• [Aim of the task]
Given the entries below, would you transcribe exactly the lines starting at the one with "R19Y on helix" and ending at the one with "Close-up of V77L", both kept, pictures omitted, nothing extra?

• [Dataset entries]
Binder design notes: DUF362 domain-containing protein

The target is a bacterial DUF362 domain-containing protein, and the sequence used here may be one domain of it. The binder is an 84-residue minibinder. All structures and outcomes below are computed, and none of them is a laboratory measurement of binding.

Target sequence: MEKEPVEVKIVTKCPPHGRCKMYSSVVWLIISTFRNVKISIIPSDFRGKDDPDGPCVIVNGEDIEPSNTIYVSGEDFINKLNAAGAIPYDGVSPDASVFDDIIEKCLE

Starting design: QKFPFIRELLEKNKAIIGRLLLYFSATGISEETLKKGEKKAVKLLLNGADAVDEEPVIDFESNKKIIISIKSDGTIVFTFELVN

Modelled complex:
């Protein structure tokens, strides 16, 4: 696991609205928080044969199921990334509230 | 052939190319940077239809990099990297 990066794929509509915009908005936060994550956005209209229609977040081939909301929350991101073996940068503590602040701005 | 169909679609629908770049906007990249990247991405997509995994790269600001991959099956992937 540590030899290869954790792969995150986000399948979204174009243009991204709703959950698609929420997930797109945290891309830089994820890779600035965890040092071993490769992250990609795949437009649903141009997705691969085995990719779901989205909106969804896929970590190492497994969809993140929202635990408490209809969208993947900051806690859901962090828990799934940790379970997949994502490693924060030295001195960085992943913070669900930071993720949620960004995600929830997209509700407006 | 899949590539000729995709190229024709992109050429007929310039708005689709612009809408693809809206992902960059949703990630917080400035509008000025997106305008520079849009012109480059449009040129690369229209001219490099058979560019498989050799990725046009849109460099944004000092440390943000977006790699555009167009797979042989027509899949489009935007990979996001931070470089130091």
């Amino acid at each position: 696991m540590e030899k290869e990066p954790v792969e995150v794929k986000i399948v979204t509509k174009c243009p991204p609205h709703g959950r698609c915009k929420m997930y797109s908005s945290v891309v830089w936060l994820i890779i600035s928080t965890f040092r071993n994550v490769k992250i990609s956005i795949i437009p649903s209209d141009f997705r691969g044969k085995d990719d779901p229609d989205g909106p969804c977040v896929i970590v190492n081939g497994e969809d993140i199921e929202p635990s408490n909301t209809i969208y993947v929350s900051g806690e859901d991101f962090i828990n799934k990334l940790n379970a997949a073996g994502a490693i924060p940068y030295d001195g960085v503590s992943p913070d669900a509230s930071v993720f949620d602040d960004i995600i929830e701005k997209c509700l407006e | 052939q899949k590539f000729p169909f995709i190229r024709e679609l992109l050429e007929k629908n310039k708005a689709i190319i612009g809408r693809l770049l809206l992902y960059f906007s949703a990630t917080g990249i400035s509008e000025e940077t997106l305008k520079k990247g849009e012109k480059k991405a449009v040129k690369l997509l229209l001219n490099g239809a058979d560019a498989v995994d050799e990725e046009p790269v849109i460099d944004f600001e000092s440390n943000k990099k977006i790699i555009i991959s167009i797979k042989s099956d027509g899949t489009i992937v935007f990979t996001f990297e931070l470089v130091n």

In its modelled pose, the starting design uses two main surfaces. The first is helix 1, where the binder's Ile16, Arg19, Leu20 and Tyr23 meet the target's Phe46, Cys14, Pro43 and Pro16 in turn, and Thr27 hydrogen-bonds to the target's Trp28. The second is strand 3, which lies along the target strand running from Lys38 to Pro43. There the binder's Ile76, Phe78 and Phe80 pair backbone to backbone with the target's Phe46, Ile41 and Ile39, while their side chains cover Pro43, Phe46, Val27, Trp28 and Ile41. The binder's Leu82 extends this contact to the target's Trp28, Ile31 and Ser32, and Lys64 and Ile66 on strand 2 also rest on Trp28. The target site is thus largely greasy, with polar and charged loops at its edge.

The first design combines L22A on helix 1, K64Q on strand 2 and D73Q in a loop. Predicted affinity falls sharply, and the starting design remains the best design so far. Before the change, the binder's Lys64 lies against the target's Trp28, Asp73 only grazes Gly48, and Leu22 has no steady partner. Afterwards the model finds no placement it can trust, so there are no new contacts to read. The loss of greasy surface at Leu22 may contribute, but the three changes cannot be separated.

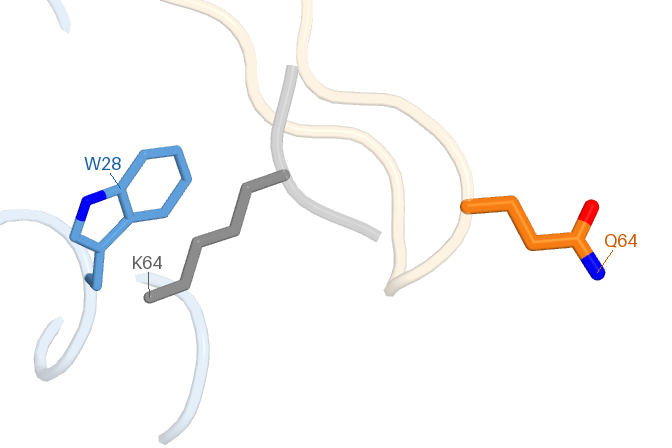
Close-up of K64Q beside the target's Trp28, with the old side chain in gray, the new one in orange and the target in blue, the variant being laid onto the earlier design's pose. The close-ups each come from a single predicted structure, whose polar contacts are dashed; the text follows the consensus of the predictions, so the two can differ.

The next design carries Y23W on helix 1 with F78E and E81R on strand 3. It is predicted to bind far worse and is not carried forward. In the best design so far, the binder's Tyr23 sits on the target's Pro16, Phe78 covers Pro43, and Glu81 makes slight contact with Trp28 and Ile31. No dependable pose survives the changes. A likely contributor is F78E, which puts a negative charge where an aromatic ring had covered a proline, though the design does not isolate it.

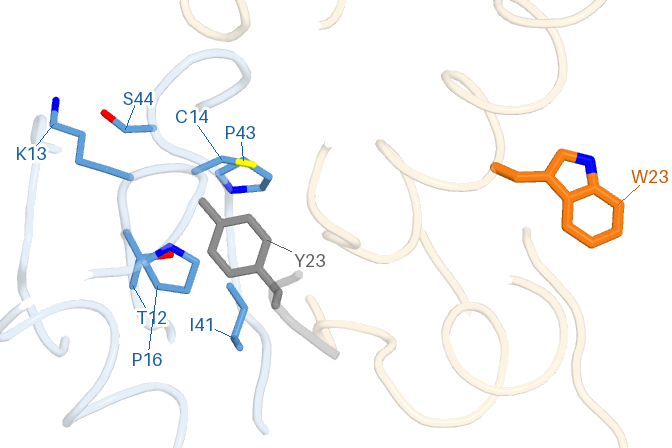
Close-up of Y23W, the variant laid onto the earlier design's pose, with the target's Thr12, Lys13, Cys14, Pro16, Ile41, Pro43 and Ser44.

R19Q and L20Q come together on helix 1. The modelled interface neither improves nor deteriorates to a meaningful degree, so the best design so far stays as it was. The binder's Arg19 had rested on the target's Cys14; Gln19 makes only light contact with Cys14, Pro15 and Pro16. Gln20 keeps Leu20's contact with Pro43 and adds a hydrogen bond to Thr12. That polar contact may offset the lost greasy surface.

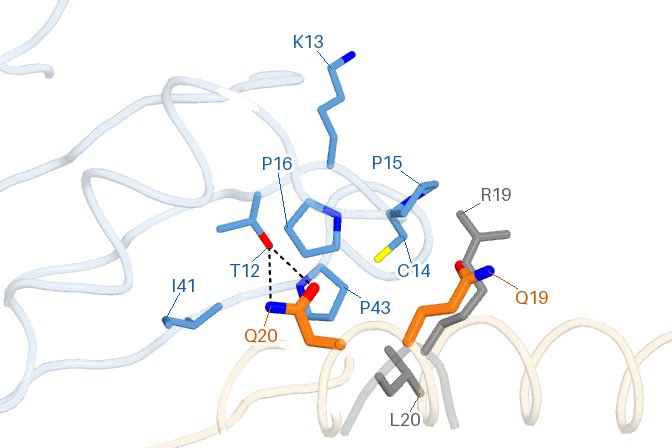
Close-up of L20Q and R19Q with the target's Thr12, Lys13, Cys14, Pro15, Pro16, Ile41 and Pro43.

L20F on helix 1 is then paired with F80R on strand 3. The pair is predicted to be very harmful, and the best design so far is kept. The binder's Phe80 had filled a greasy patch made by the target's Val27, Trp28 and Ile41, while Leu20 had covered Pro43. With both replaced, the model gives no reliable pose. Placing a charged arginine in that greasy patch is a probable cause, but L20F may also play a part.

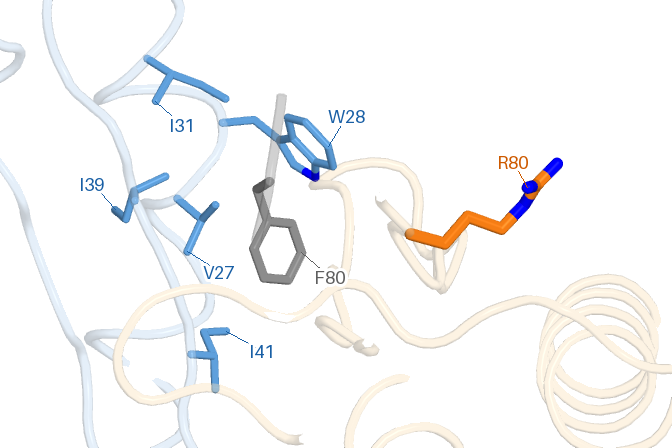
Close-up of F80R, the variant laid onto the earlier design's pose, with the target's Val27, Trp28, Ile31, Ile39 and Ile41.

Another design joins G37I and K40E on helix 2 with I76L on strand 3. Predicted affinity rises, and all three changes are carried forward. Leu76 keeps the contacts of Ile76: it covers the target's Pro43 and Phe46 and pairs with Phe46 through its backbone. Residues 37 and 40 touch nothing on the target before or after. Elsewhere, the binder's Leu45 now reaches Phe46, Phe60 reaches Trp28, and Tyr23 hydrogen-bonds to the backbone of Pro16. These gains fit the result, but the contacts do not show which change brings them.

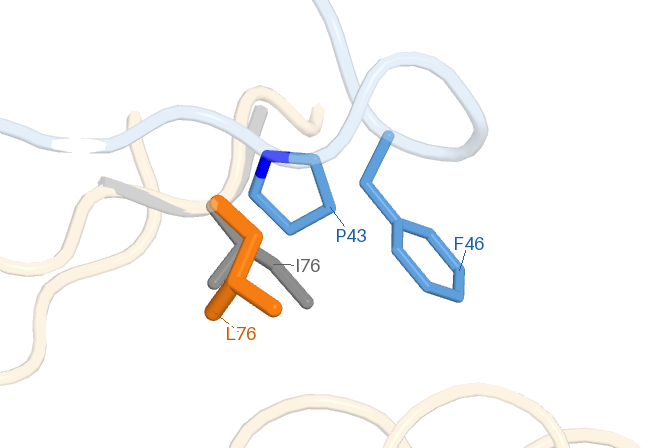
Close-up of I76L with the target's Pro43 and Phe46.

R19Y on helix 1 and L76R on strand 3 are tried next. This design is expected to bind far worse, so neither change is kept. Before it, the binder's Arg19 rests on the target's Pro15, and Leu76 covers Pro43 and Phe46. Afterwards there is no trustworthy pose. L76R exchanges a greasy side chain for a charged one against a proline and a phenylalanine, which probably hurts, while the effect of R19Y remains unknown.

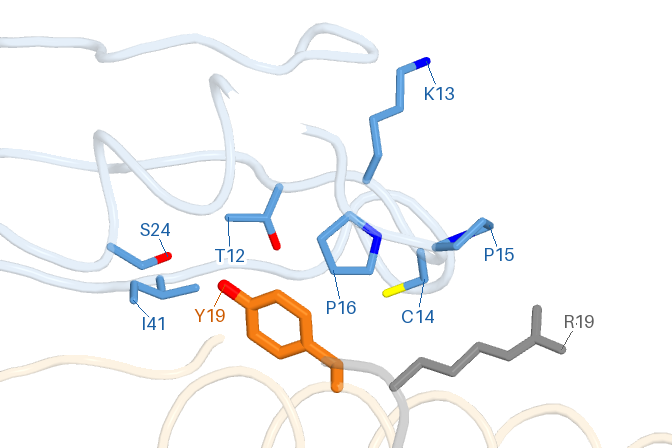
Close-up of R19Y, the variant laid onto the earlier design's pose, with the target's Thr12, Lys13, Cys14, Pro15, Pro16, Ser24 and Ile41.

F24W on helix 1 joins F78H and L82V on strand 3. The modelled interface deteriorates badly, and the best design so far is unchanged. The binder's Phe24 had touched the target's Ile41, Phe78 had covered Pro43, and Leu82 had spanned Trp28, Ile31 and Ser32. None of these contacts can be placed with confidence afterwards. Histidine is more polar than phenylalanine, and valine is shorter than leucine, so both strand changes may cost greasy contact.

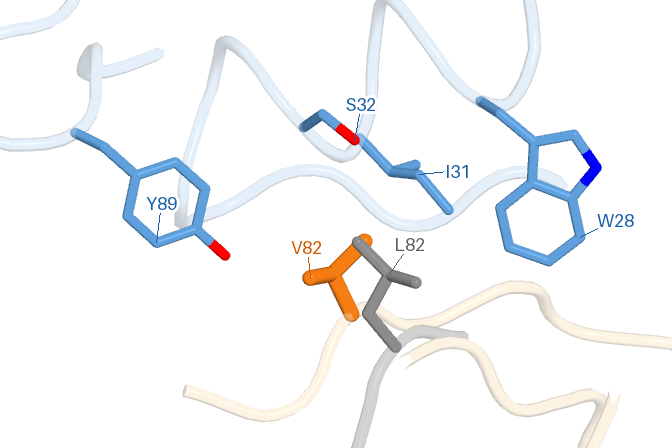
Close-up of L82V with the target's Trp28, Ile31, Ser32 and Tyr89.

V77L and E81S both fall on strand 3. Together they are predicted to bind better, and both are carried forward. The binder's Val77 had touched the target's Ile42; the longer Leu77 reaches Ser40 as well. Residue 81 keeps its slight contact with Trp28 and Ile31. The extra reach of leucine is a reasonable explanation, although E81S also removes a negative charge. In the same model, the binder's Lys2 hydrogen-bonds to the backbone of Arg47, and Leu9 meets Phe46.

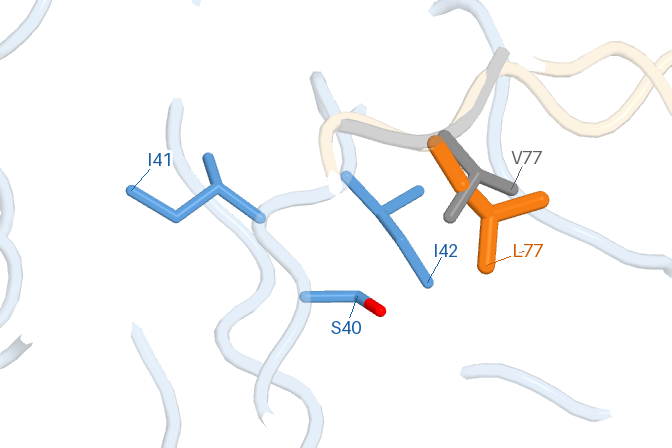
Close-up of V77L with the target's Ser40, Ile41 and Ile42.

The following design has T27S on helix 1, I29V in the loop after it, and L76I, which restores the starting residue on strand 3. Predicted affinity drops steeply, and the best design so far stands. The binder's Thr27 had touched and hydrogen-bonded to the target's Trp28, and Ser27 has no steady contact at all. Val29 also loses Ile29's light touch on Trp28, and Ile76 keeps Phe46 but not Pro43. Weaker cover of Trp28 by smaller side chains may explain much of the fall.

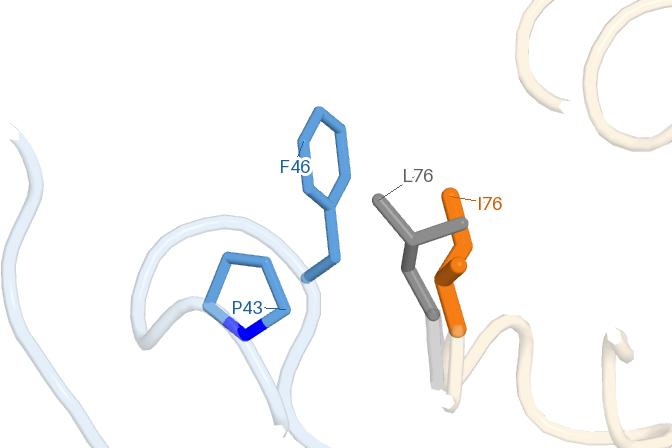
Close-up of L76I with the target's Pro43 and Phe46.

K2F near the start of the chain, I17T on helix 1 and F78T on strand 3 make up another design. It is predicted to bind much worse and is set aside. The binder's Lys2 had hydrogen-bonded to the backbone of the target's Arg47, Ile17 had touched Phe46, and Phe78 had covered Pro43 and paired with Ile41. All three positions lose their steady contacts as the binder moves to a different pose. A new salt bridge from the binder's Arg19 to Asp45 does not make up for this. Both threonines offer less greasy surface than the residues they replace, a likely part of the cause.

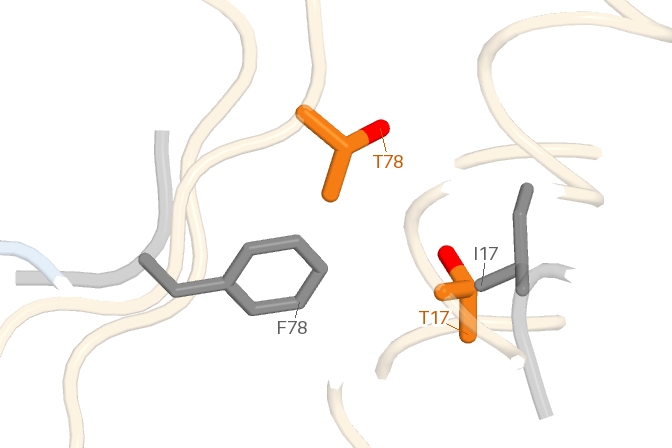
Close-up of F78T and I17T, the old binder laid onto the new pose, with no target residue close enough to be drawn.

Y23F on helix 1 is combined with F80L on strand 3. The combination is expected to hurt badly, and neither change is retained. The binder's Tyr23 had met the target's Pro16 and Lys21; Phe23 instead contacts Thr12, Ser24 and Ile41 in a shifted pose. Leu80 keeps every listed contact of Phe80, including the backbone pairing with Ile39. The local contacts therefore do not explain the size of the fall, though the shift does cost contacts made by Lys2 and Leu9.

• [Final answer]
R19Y on helix 1 and L76R on strand 3 are tried next. This design is expected to bind far worse, so neither change is kept. Before it, the binder's Arg19 rests on the target's Pro15, and Leu76 covers Pro43 and Phe46. Afterwards there is no trustworthy pose. L76R exchanges a greasy side chain for a charged one against a proline and a phenylalanine, which probably hurts, while the effect of R19Y remains unknown.

Close-up of R19Y, the variant laid onto the earlier design's pose, with the target's Thr12, Lys13, Cys14, Pro15, Pro16, Ser24 and Ile41.

F24W on helix 1 joins F78H and L82V on strand 3. The modelled interface deteriorates badly, and the best design so far is unchanged. The binder's Phe24 had touched the target's Ile41, Phe78 had covered Pro43, and Leu82 had spanned Trp28, Ile31 and Ser32. None of these contacts can be placed with confidence afterwards. Histidine is more polar than phenylalanine, and valine is shorter than leucine, so both strand changes may cost greasy contact.

Close-up of L82V with the target's Trp28, Ile31, Ser32 and Tyr89.

V77L and E81S both fall on strand 3. Together they are predicted to bind better, and both are carried forward. The binder's Val77 had touched the target's Ile42; the longer Leu77 reaches Ser40 as well. Residue 81 keeps its slight contact with Trp28 and Ile31. The extra reach of leucine is a reasonable explanation, although E81S also removes a negative charge. In the same model, the binder's Lys2 hydrogen-bonds to the backbone of Arg47, and Leu9 meets Phe46.

Close-up of V77L with the target's Ser40, Ile41 and Ile42.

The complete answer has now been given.